The adversarial design review disagreed.

The reviewer went back to epic #84’s actual text — not my interpretation of it — and pointed out the contradiction. The epic is unambiguous: “Non-terminal Goals are removed — they were Milestones.” The spec I’d written was reversing the epic’s core conclusion while claiming to close it.

The reviewer was right. A non-terminal goal IS a milestone with polarity. That’s the overlap the epic was created to eliminate. Keeping terminal and wiring it would have preserved the exact conceptual confusion the epic identified, just with better plumbing.

The fix was cleaner than the original plan. Remove the field entirely. Goals are always terminal — they exist to drive case completion. If you need a non-terminal checkpoint with success/failure semantics, that’s a milestone. GoalExpression membership is the sole mechanism for determining which goals gate completion. No second authority, no contradiction.

What the Review Also Surfaced

The adversarial review found three gaps the brainstorming missed entirely:

Milestone lifecycle was still interim. CasePlanModel tracked milestones with a ConcurrentHashMap<String, Boolean> — achieved or not. The MilestoneLifecycleStatus enum (PENDING, ACTIVE, COMPLETED) already existed but nothing used it. The Javadoc explicitly said “interim approach — full alignment tracked in engine#84.” Upgrading to the enum with proper transition guards and ConcurrentHashMap.compute() atomicity was straightforward, but I hadn’t thought to include it in the spec.
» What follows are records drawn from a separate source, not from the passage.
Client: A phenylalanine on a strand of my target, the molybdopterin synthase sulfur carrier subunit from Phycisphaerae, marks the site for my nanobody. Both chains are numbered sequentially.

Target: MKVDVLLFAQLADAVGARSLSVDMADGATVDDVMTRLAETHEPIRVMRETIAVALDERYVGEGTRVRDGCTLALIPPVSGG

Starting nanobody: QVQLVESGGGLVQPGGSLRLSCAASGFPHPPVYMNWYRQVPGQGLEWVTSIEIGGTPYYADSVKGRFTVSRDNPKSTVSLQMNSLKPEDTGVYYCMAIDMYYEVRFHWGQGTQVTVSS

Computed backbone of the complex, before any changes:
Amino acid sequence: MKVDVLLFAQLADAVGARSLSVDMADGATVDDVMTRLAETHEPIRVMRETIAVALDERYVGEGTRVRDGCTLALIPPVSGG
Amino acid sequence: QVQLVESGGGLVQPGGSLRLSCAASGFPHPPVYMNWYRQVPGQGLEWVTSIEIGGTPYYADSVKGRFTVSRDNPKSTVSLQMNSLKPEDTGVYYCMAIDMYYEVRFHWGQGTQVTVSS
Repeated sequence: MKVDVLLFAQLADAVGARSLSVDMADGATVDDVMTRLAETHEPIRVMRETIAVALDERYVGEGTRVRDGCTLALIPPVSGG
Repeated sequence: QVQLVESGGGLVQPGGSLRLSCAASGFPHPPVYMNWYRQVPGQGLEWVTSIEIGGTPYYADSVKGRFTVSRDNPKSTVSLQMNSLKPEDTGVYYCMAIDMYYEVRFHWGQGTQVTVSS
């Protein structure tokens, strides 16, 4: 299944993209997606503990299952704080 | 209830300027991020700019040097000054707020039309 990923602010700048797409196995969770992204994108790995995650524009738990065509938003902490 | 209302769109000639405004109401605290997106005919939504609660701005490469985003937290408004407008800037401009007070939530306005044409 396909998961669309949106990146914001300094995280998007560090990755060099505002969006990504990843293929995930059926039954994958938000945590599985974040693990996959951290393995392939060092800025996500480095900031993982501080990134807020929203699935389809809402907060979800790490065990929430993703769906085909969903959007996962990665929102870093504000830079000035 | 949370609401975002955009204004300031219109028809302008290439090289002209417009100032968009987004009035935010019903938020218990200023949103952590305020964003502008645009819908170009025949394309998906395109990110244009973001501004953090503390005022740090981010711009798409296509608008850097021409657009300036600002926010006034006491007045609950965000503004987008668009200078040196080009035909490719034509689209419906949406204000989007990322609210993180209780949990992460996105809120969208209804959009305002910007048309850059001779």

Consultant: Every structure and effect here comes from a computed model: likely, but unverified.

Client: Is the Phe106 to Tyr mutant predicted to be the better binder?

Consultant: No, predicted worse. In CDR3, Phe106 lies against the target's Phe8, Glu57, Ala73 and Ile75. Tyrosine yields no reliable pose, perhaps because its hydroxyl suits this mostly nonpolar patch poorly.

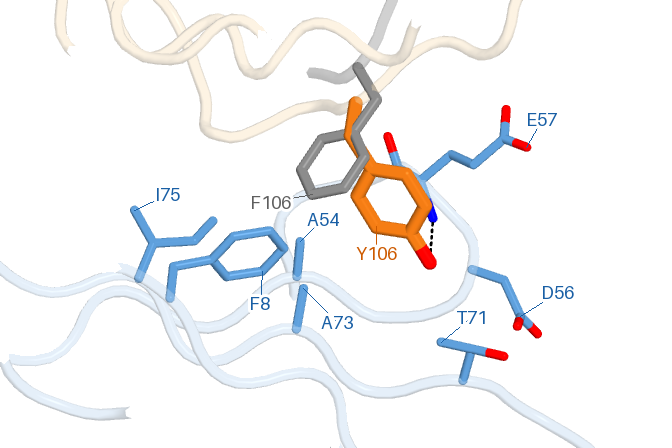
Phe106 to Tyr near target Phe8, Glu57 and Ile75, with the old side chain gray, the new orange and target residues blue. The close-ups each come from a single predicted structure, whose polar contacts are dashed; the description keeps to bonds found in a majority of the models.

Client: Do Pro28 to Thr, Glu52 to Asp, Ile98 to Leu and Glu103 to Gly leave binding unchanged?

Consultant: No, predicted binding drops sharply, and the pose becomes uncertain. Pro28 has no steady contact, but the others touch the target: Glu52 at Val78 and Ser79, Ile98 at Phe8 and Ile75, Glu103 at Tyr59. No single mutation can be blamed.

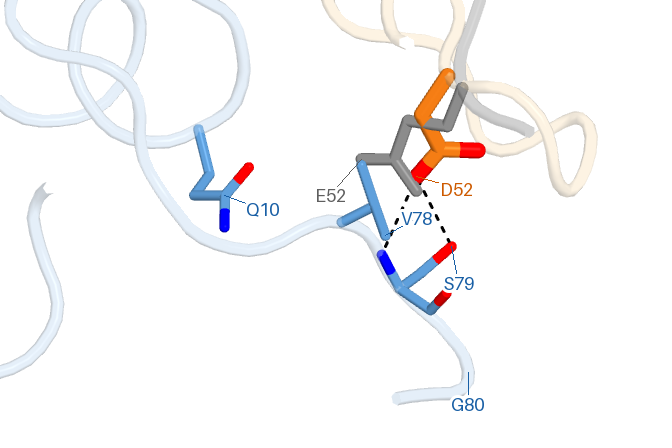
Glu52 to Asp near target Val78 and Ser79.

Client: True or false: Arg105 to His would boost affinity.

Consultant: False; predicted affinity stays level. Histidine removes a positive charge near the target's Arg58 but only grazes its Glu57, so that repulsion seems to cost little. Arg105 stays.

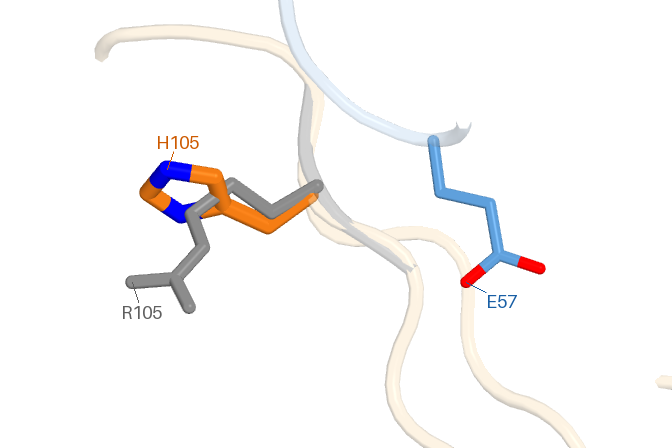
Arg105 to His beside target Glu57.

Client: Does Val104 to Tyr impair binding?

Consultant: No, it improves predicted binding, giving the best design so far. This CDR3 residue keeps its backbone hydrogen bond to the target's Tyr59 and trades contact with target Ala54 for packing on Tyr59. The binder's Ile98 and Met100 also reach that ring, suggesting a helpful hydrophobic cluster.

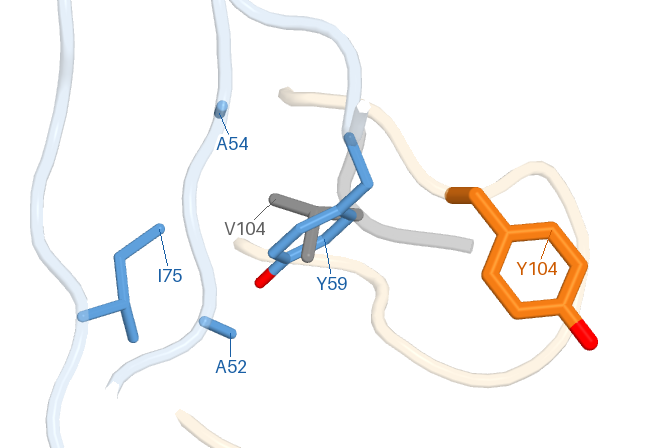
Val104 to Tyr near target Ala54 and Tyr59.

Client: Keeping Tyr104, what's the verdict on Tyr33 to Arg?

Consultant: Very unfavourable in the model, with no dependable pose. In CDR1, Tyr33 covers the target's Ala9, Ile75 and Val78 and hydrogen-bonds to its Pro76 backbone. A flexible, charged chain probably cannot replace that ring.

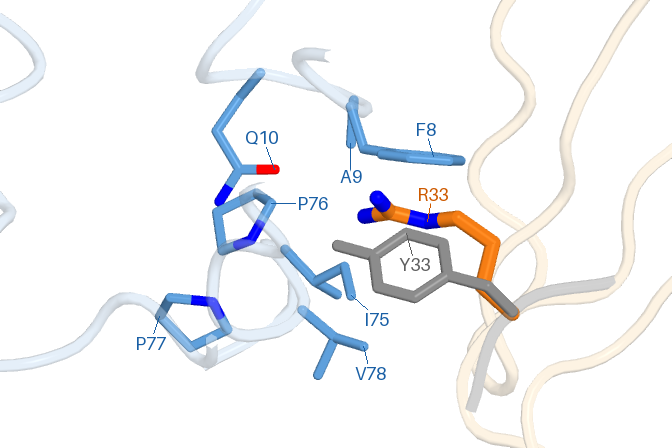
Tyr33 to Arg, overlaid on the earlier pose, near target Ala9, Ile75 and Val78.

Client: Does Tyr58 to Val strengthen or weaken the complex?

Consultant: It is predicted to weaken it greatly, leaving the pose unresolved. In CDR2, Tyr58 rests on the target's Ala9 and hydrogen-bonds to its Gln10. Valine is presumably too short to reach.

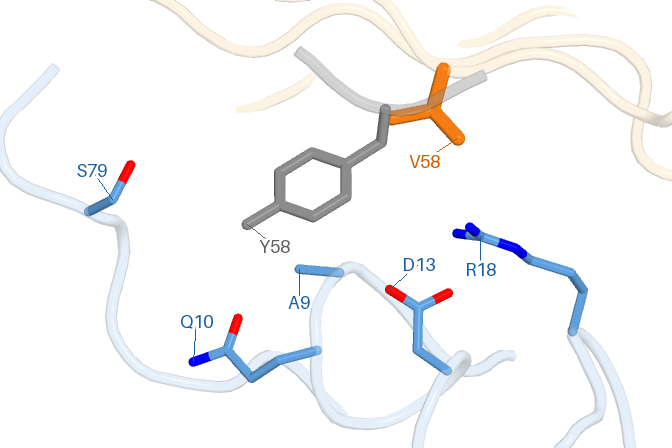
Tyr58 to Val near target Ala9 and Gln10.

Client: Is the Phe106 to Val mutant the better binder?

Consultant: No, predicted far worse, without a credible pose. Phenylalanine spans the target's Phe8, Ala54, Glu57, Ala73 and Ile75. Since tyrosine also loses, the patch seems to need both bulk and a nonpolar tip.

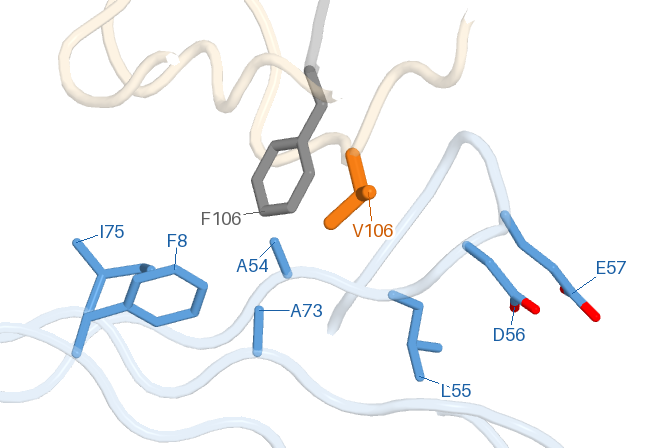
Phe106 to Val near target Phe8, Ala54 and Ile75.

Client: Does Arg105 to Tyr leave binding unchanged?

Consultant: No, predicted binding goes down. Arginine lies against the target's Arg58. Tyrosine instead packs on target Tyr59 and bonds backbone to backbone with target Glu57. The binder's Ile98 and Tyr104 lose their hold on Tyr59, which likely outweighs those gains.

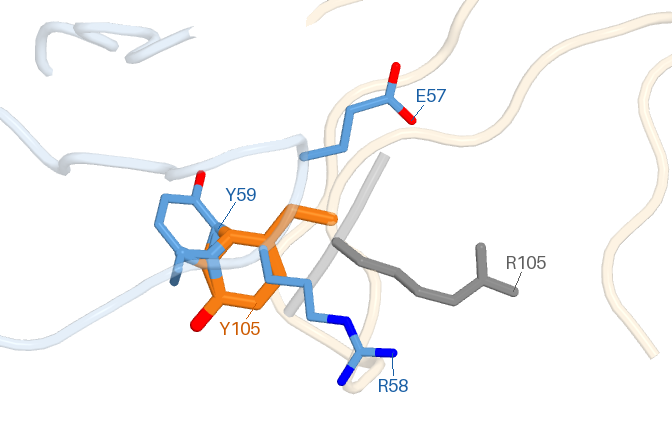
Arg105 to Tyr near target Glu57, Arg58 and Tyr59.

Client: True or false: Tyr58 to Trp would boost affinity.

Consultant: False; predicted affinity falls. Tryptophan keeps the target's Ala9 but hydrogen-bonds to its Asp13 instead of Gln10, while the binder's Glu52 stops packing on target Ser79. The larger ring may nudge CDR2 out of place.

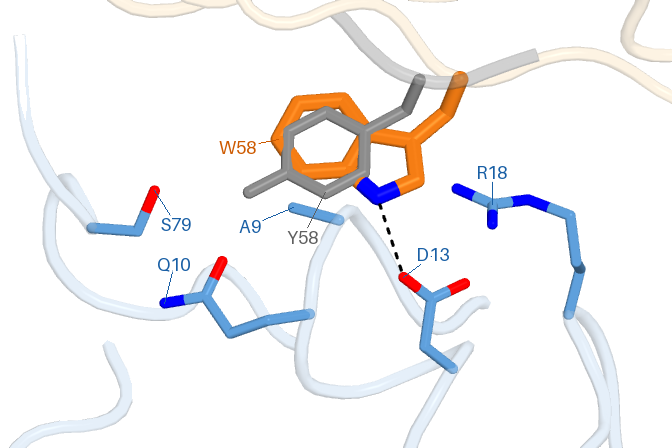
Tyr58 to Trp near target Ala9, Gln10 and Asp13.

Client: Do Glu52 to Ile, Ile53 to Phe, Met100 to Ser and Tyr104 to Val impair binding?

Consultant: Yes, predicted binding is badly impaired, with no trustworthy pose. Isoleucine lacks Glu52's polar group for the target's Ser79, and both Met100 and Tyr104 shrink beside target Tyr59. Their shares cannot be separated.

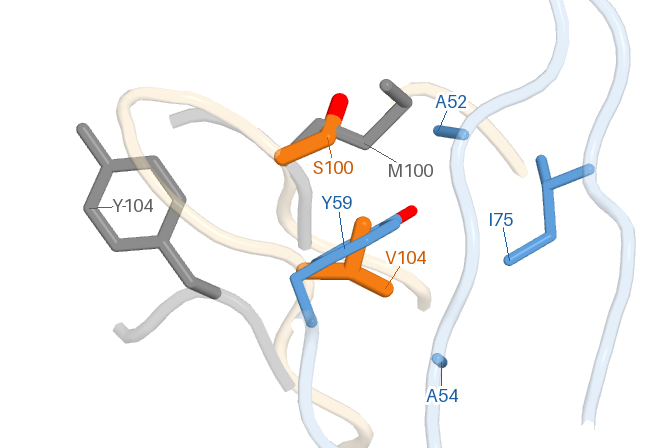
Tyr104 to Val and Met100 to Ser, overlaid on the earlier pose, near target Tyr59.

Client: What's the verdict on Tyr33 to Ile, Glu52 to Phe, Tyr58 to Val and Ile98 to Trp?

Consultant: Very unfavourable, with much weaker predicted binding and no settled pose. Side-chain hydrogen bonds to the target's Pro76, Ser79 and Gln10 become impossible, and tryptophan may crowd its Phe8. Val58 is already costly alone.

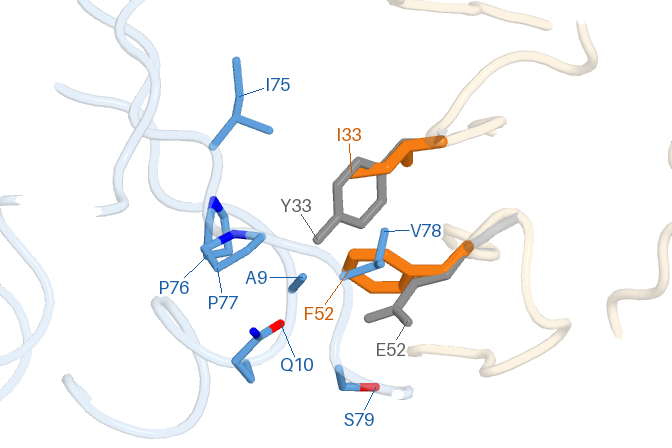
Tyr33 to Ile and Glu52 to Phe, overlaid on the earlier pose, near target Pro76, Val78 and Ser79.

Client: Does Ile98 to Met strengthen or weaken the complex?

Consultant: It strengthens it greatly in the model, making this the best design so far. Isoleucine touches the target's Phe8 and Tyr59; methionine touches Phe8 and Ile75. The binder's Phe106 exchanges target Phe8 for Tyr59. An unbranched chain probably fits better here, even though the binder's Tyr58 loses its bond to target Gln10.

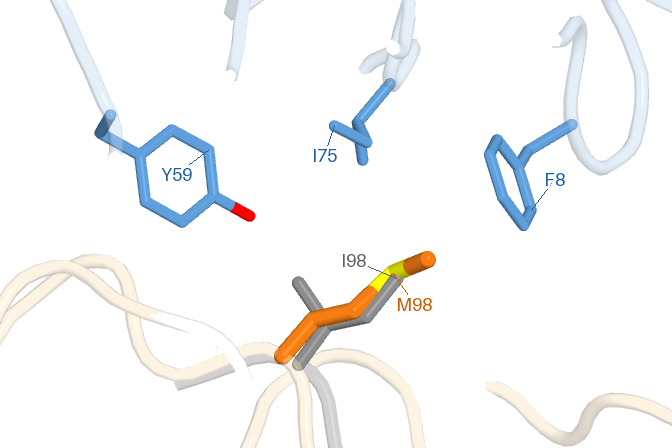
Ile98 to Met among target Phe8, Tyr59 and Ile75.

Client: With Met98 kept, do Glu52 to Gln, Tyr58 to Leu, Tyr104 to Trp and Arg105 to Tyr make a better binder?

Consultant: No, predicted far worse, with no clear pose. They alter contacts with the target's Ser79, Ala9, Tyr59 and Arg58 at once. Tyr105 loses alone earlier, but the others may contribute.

Two parallel milestone evaluation paths. CaseContextChangedEventHandler.milestones() fired MILESTONE_REACHED on every context change where completionCriteria was true — no idempotency, no entry criteria check. Meanwhile MilestoneLifecycleManager ran the full lifecycle (PENDING→ACTIVE→COMPLETED), fired once per transition, and enforced entry criteria. Both ran on every context change. Removing the old path and making MilestoneLifecycleManager the sole evaluator eliminated duplicate EventLog entries and aligned with CMMN’s requirement that a milestone pass through Available before Completed.

Milestone.parentStageId didn’t belong on the API model. My spec put parentStageId on Milestone in the api module. The reviewer caught that Stage is a blackboard-internal construct — placing a stage reference on the public API model leaks a blackboard concept to every consumer. The back-pointer moved to CasePlanModel.trackMilestone(name, stageId) — the API model stays clean.

The Conceptual Model

The CMMN alignment table that came out of this is the thing worth keeping:

  • Milestones — you pass them. Neutral waypoints, no polarity, containable in stages. PENDING → ACTIVE → COMPLETED.
  • Goals — you achieve them. Terminal outcomes with SUCCESS/FAILURE polarity. Drive case completion via GoalBasedCompletion.
  • Stages — you enter and exit them. Containers for PlanItems and milestones.

No overlap. Each concept does one thing. The terminal field was the last remnant of confusion between the three, and removing it locks in the boundary.